Seems that I’m not the only one who turns to the oracle of cacao in times of trouble: the average American eats about 11 pounds of chocolate per year, while the Swiss eat about 20 pounds of Lindt, Toblerone, and other cacao-based products every year. Of course, most chocolate lovers first reach for the stuff because it tastes delicious … not because of the outright health benefits.
Good news, though, if your chocolate-eating habits look more Swiss than American—a new study out of Italy found that when people ate chocolate, their brain function and cognition improved. Participants in the study were better able to recall memory and to process visual information after eating cacao flavanols, the superfood compound in chocolate that boosts brain function. And best of all? When the researchers studied women in particular, they discovered that eating cocoa after a night of total sleep deprivation counteracted the cognitive impairment associated with getting fewer zzz’s.

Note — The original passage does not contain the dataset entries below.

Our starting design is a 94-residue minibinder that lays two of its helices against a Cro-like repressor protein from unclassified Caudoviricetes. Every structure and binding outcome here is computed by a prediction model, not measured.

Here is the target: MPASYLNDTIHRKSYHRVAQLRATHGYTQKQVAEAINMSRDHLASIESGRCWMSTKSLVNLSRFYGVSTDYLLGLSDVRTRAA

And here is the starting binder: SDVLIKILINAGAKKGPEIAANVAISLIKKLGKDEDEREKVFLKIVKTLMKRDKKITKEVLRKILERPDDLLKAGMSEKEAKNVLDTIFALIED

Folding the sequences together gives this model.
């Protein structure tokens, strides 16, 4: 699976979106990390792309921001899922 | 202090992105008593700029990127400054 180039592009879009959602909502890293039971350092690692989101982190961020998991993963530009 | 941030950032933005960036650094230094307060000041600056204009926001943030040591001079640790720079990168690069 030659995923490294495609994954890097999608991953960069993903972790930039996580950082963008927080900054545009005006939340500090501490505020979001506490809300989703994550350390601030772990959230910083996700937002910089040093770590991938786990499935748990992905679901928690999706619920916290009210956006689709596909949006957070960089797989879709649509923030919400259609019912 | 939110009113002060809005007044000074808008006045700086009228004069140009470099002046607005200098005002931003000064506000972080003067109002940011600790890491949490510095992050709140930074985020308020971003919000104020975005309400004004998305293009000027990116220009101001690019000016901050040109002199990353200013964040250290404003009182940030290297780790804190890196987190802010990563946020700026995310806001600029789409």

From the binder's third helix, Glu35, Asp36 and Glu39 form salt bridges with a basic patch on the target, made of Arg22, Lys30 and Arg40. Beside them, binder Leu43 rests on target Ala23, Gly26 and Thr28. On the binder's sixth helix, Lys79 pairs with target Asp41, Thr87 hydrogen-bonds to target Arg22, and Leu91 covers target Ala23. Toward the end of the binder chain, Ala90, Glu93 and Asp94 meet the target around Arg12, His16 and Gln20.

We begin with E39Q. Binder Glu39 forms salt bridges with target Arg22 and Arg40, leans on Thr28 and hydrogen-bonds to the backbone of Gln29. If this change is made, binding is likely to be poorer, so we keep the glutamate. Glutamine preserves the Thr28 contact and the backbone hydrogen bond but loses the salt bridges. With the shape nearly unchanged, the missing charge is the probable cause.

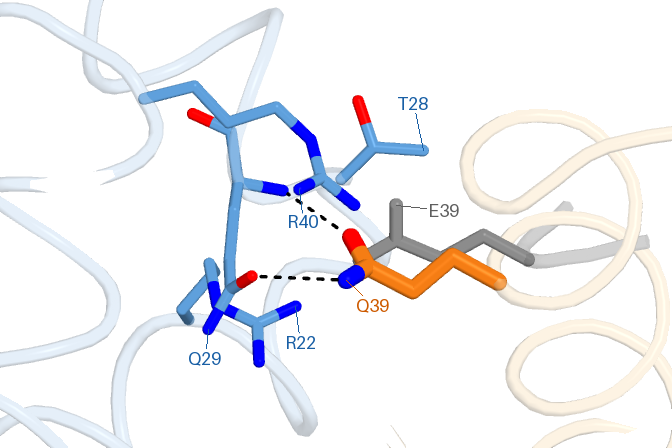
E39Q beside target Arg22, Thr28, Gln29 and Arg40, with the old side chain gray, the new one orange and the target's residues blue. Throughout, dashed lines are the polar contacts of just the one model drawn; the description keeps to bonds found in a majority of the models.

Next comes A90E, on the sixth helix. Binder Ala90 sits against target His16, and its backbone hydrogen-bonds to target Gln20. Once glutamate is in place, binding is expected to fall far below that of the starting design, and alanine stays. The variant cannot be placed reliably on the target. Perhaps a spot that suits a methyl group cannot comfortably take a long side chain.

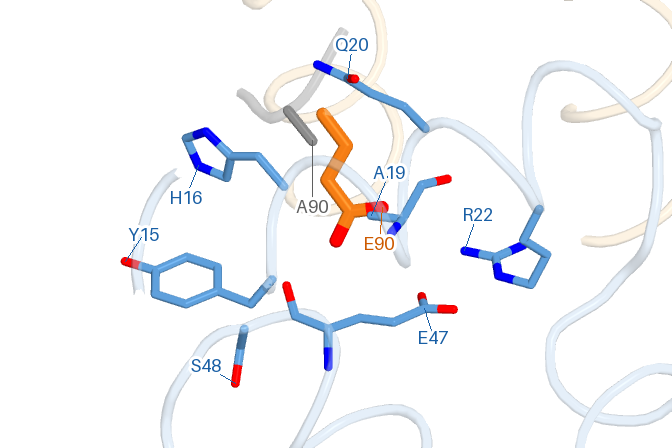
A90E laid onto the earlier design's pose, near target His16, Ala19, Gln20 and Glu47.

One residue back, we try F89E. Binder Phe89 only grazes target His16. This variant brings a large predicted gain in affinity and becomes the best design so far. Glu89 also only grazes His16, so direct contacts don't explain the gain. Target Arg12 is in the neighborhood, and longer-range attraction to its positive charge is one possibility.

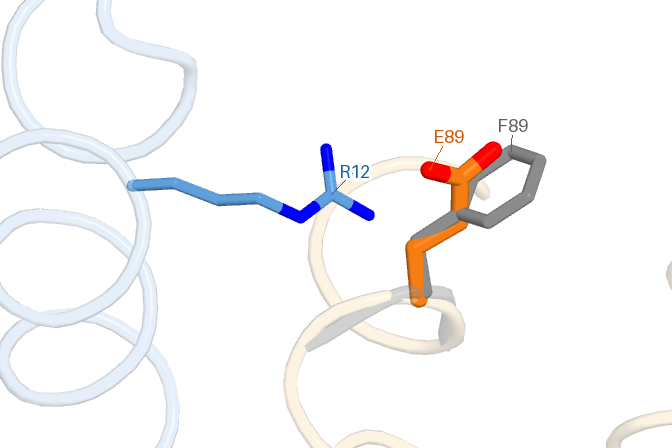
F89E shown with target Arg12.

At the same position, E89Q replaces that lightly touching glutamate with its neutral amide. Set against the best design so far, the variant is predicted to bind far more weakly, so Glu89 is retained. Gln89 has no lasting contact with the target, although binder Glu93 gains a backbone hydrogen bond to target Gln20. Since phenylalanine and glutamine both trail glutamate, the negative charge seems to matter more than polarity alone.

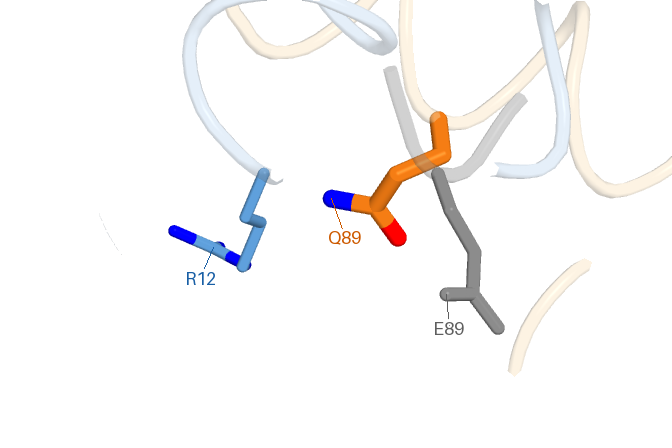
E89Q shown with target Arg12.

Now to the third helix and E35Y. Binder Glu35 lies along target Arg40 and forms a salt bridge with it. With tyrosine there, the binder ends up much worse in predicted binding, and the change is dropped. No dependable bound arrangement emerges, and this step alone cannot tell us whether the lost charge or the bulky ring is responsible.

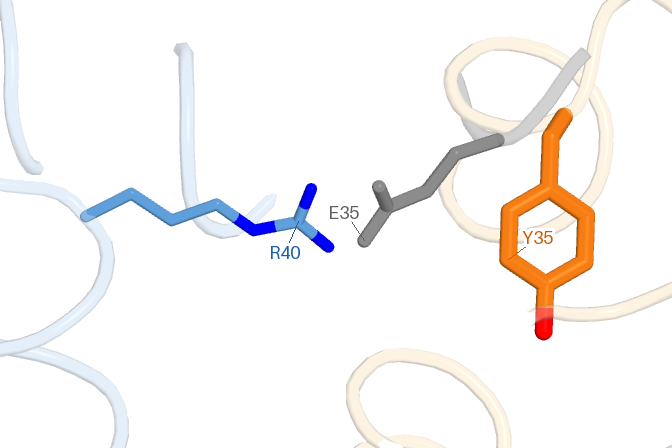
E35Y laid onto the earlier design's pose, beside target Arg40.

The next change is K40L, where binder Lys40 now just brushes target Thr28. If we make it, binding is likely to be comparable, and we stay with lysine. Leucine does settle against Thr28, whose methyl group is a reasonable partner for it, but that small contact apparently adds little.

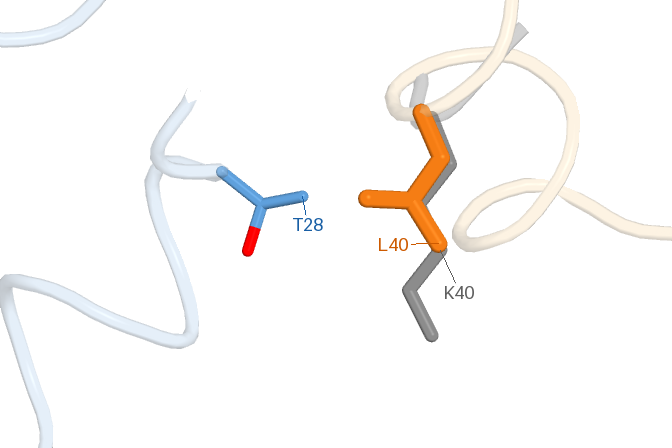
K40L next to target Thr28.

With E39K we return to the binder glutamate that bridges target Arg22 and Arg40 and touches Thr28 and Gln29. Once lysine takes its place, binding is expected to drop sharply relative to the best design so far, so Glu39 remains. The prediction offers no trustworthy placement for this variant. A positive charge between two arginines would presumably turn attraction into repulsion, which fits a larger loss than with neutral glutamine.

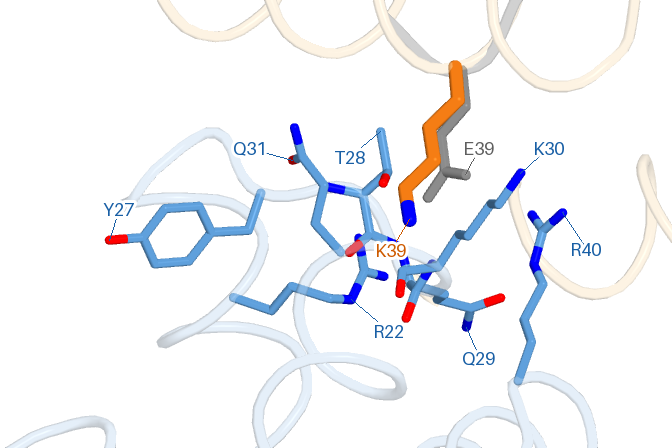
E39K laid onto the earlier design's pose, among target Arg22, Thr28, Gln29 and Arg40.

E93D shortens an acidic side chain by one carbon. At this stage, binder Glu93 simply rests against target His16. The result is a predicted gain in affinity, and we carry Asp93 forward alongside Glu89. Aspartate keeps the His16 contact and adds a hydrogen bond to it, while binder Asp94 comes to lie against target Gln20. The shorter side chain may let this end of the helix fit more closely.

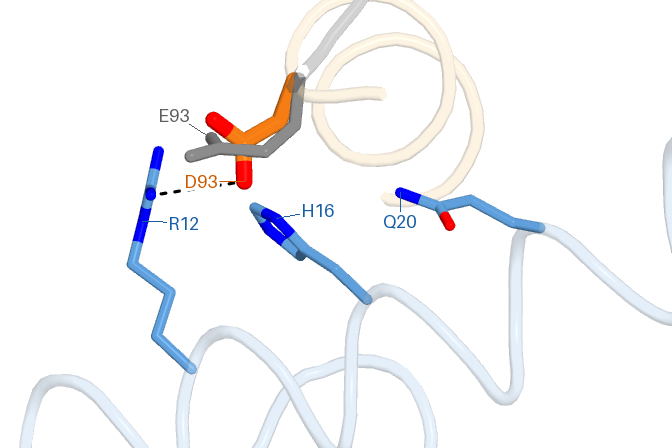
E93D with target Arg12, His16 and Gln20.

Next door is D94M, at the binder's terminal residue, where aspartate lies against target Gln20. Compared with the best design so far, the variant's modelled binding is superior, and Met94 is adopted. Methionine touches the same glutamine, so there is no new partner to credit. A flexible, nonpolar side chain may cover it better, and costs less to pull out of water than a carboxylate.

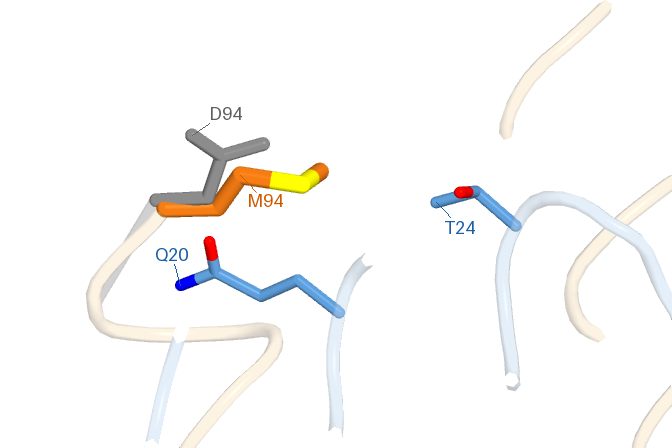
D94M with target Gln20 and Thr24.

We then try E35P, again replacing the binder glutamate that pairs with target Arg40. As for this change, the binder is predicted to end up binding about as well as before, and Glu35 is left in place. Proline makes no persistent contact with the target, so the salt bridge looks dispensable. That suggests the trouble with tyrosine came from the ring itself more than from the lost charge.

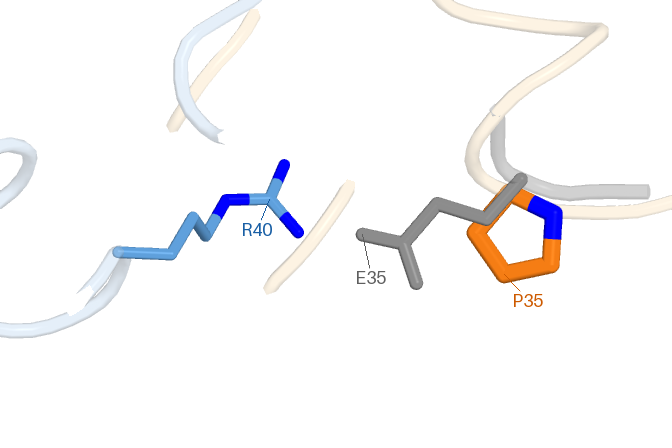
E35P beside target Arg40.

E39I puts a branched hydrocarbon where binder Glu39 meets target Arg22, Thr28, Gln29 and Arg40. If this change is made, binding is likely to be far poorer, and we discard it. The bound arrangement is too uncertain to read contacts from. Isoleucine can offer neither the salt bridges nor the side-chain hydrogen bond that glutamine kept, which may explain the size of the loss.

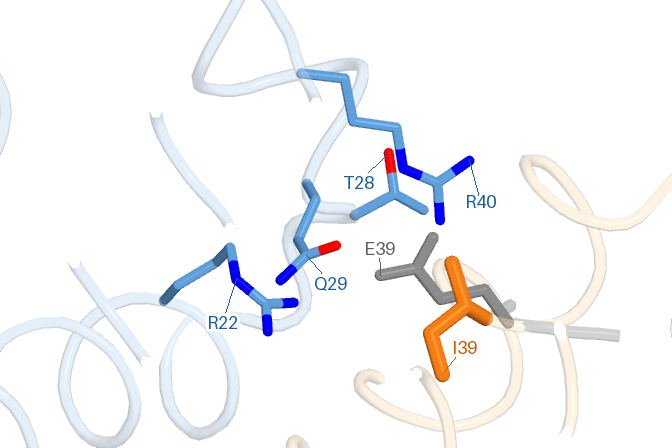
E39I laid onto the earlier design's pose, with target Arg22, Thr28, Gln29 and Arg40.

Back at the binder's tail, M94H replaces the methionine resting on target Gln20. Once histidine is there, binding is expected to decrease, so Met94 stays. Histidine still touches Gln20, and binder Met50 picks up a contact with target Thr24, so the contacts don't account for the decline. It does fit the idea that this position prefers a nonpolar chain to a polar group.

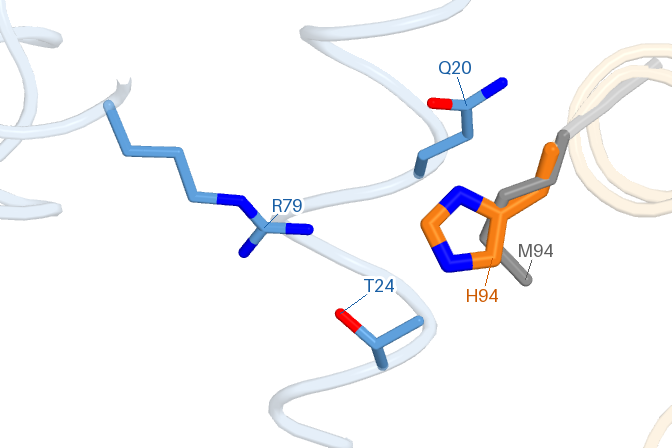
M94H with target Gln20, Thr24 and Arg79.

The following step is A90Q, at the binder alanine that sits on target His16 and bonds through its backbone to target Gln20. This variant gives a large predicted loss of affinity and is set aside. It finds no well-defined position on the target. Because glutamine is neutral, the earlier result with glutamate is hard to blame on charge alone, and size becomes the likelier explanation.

Flavanols, the nutrient that researchers found helped most with cognition, are found in tea, wine, apples, berries, and of course, cacao. Technically, indulging in any of those drinks or foods after a long sleepless night could help with brain function (except probably the wine). But flavanols are most abundant in chocolate—which is why the lead researchers on the study recommend going straight to the source to help boost brainpower. “Dark chocolate is a rich source of flavanols. So we always eat some dark chocolate. Every day,” Valentina Socci and Michele Ferrara from the University of L’Aquila in Italy told Science Daily.